Dainik Bhaskar’s in-house digital arm, DB Digital has come up with an AI-based powerful content recommendation engine called ‘Wisdom Next.’ The software helps targets its readers through advertisements using algorithms and AI. At the recently held Digital Media India 2018 event in Mumbai, Gyan Gupta, chief executive officer, DB Digital the working of the new software and how it can help predict whether a story will gain significant mileage.
Sharing insights into the power-packed engine, Gupta said, “Wisdom Next is an AI-based software that addresses difficulties related to audience engagement. It enables users to map real-time analysis of the content on the website. It provides details on visitors, page views, top stories and current trends besides generating reports regularly and offering ad-personalization based on the section, news and browsing history.”
AI-based approach
Gupta shared how voice is used as a medium to search for news or to read newspaper. Some of the AI-based systems have been installed by Google and will be soon adopted by digital publishing as well. DB Digital is currently working on voice and video integration in the system as it will give a feel of video being played after the text. Even the search algorithms for video will be different. Talking about how Wisdom Next’s AI-based applications have helped the company, Gupta said, “One of the crucial aspects that we as a team have been able to crack is that of video. Showing results based on a search for a video is quite a difficult task. So, we have developed a breakthrough solution by taking frames from the video and including the same for better search results. Moving further, we have also integrated a speech-to-text option, to make it easier for journalists to extract text from the same video. This also makes it easier for a converging medium like website that handles both text and videos.”

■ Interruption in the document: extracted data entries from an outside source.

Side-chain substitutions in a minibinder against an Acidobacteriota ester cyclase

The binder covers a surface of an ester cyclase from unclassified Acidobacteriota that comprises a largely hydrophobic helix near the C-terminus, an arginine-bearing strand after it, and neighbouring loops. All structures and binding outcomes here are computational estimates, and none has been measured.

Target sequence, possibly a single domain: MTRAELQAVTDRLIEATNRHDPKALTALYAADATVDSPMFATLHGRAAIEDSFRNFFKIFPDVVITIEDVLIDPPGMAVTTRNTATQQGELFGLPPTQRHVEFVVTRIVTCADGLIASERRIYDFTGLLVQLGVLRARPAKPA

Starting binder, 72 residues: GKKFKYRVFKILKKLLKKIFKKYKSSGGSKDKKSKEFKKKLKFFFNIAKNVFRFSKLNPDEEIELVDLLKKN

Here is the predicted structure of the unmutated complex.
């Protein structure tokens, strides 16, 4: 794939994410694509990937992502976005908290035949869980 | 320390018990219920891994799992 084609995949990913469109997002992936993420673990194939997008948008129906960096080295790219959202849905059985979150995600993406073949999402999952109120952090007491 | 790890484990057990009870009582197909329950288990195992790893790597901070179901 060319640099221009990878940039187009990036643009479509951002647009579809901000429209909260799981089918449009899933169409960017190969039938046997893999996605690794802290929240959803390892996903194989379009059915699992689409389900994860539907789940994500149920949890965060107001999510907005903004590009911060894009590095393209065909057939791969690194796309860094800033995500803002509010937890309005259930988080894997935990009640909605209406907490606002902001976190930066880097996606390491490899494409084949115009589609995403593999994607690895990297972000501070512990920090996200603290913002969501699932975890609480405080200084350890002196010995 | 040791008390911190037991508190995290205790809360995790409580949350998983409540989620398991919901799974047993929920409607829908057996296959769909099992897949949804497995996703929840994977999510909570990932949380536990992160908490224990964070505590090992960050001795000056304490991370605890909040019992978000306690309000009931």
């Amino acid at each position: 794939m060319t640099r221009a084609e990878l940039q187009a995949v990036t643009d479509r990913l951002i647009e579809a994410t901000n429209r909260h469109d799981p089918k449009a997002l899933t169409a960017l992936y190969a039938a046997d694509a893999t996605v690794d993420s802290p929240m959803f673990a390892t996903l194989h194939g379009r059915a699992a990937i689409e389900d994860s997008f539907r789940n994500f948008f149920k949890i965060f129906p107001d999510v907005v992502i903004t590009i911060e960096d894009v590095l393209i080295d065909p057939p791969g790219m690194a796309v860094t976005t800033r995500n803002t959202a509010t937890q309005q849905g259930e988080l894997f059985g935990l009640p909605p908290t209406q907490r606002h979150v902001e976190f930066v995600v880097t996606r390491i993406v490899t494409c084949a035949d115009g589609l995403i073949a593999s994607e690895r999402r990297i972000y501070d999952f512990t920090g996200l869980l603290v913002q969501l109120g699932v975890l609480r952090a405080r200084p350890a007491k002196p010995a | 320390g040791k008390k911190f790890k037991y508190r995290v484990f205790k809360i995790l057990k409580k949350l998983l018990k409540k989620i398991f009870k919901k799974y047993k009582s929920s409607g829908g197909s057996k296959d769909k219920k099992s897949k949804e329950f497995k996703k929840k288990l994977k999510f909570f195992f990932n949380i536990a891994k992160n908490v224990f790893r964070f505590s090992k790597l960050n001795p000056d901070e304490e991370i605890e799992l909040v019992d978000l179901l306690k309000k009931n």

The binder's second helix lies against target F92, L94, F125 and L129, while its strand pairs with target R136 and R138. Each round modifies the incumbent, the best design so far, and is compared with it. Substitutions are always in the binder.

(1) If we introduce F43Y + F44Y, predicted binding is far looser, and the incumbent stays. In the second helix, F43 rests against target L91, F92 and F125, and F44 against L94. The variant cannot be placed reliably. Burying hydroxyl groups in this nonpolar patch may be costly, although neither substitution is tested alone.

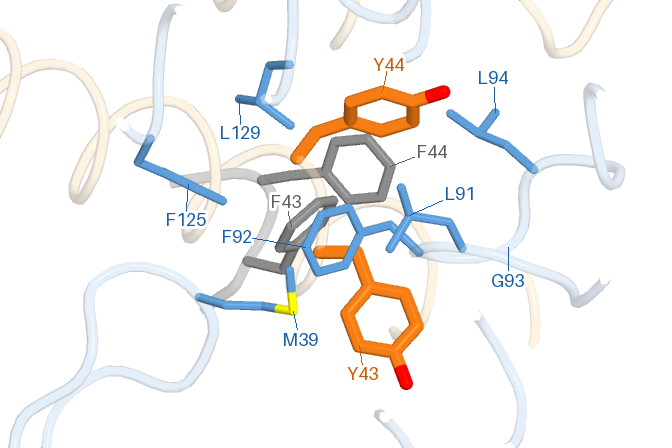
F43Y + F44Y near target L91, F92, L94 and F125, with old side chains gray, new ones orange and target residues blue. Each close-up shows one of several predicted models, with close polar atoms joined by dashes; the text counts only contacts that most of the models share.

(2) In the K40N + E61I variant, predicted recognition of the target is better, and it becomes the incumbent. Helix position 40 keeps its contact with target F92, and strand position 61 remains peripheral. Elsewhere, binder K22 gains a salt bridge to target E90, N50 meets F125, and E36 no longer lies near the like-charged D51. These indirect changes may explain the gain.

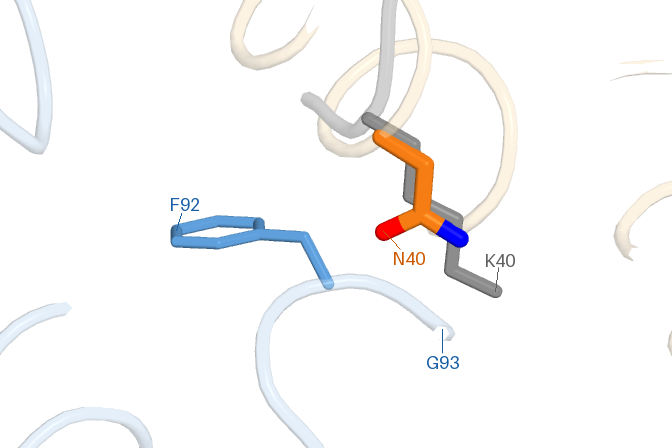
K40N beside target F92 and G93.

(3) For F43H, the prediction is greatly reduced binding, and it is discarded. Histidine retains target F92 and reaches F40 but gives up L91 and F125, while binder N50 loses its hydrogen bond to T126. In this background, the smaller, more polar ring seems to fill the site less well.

Such a system can not only save time but also valuable resources of a company. The new software has been able to bring down error rates by offering automated processes. If one has to categorize a sports veteran getting married to an actress, with human intervention, it may take time to decide the section the story will fit in but machine learning makes it easier by getting the job done faster and without any errors.

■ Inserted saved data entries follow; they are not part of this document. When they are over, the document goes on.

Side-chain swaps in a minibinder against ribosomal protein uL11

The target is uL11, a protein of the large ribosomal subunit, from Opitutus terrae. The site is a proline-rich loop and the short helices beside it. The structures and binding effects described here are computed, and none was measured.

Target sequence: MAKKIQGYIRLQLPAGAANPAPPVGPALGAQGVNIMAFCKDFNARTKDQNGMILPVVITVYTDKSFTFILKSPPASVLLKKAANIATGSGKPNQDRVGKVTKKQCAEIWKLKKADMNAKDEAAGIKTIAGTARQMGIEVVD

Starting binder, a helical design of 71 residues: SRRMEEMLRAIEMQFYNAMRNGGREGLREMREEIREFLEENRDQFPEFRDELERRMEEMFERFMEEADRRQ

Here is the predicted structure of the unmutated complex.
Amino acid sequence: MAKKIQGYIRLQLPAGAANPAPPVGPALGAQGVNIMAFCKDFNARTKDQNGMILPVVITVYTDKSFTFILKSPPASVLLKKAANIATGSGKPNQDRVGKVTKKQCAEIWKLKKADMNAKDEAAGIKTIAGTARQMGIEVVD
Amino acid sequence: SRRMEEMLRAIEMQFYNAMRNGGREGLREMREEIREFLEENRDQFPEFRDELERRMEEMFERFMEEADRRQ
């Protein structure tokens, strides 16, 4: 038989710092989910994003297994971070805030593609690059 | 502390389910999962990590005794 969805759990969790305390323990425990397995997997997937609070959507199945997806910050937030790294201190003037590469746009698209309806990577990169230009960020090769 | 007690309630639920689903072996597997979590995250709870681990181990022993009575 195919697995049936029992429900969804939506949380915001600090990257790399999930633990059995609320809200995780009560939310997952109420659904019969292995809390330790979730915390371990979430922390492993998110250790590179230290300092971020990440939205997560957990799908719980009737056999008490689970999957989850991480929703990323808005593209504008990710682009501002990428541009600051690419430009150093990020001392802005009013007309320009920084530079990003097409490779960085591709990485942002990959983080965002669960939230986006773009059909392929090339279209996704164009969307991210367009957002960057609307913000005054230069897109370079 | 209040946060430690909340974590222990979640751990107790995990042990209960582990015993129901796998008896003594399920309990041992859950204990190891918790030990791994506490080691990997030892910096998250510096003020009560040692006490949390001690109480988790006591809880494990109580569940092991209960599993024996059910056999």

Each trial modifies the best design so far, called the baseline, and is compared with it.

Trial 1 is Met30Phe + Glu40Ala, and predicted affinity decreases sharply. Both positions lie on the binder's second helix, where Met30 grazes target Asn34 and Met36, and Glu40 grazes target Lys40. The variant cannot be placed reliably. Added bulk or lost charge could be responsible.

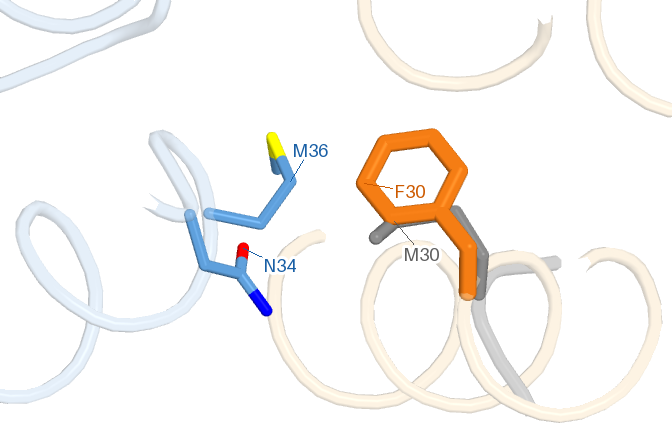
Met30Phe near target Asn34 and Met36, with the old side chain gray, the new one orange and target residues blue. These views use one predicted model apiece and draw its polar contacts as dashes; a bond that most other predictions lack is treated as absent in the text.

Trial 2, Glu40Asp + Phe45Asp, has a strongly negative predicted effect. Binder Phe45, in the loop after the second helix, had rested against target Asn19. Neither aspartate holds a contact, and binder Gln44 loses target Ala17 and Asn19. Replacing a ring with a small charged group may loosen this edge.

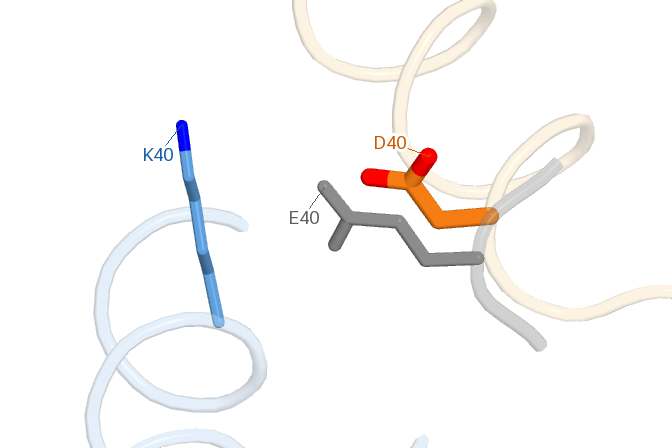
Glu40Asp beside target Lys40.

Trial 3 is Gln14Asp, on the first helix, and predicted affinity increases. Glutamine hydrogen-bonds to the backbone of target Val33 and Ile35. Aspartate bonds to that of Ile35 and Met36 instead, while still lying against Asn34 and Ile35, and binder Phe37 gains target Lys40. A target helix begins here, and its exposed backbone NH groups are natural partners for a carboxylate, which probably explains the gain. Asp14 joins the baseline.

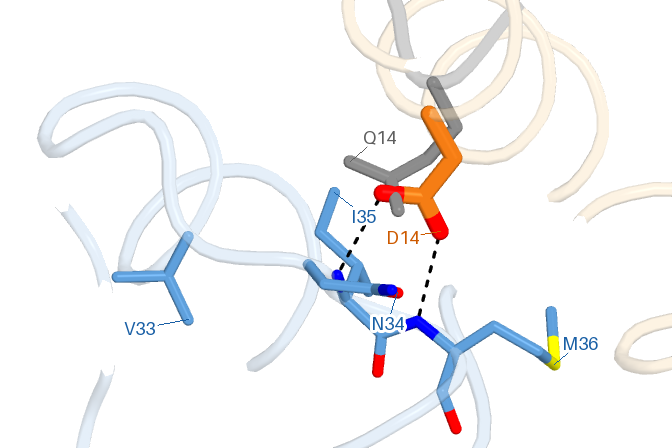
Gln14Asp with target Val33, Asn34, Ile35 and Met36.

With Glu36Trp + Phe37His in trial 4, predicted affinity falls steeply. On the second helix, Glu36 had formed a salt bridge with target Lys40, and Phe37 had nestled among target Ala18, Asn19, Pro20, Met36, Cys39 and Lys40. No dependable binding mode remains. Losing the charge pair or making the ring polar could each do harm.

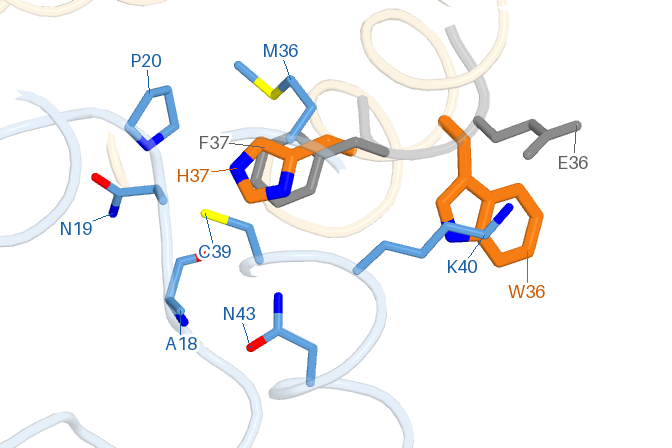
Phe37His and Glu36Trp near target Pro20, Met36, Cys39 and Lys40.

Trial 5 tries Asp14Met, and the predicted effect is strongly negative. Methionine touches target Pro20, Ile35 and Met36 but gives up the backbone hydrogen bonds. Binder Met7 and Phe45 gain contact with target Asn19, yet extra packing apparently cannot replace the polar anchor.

Being a Hindi daily newspaper, the audience Dainik Bhaskar attracts is mostly from the Hindi-speaking belts. Other than English, Hindi is preferred by 60% population in India to read newspapers. Moreover, a research conducted by KPMG and DB Group suggests that in India, the Hindi and vernacular newspapers are more loved by news readers. There is a vast majority interested in consuming news in Hindi and other vernacular languages on digital platforms. Given the demand, DB Digital’s Wisdom Next team is working on personalization of content along with ad-personalization.
Due to their efficient team on board, the Dainik Bhaskar page is the fourth most engaged page on Facebook globally while it tops the list in India. Speaking on their future endeavors, Gupta said, “We are still developing the engine based on insights we receive. We are delving deeper into the analysis, so that our advertising can move with the readers and follow their pattern. Soon we will introduce this software to the industry. We feel that if we are able to generate better results with Wisdom Next, we can also pass this knowledge across the industry for a better tomorrow.”
For the editors and reporters, the software offers several updates on a story, based on which one can select the story angle or choose to select the right detail and decide on the presentation perspective. It can even predict, based on the article, whether the story will receive good mileage or not. Interestingly, it can also suggest the right time to take the story online for better page views. It can curate a list of top 100 stories which are popular on social media. These top stories can be further bifurcated into a dedicated list for stories on Facebook, website and UC Browser. Almost 40% of digital traffic is driven through Facebook to the DB website.
Mantra for audience engagement
As per Gupta, the following are the mantra to go by for better audience engagement:
– Target keywords as indicators of engagement and identify high-relevancy keywords
– Use Associate Mining to identify stories that are doing well; a score based on performance is given for future analysis.
– User and their interest stories are monitored. At DB Digital, the reader/user history is taken into consideration to identify their patterns of engagement based on what they have read before.
– Showing similar stories to users. Here story stitching can be of great help. This brings people together who have shared similar patterns and allows displaying to readers the most frequent stories trending in their pattern.
“Today, with a rise in digital spends, there is a growing need for a system that can track the engagement and manage ad and content. This is what every publisher will need in the coming future and we are ready for it,” concluded Gupta.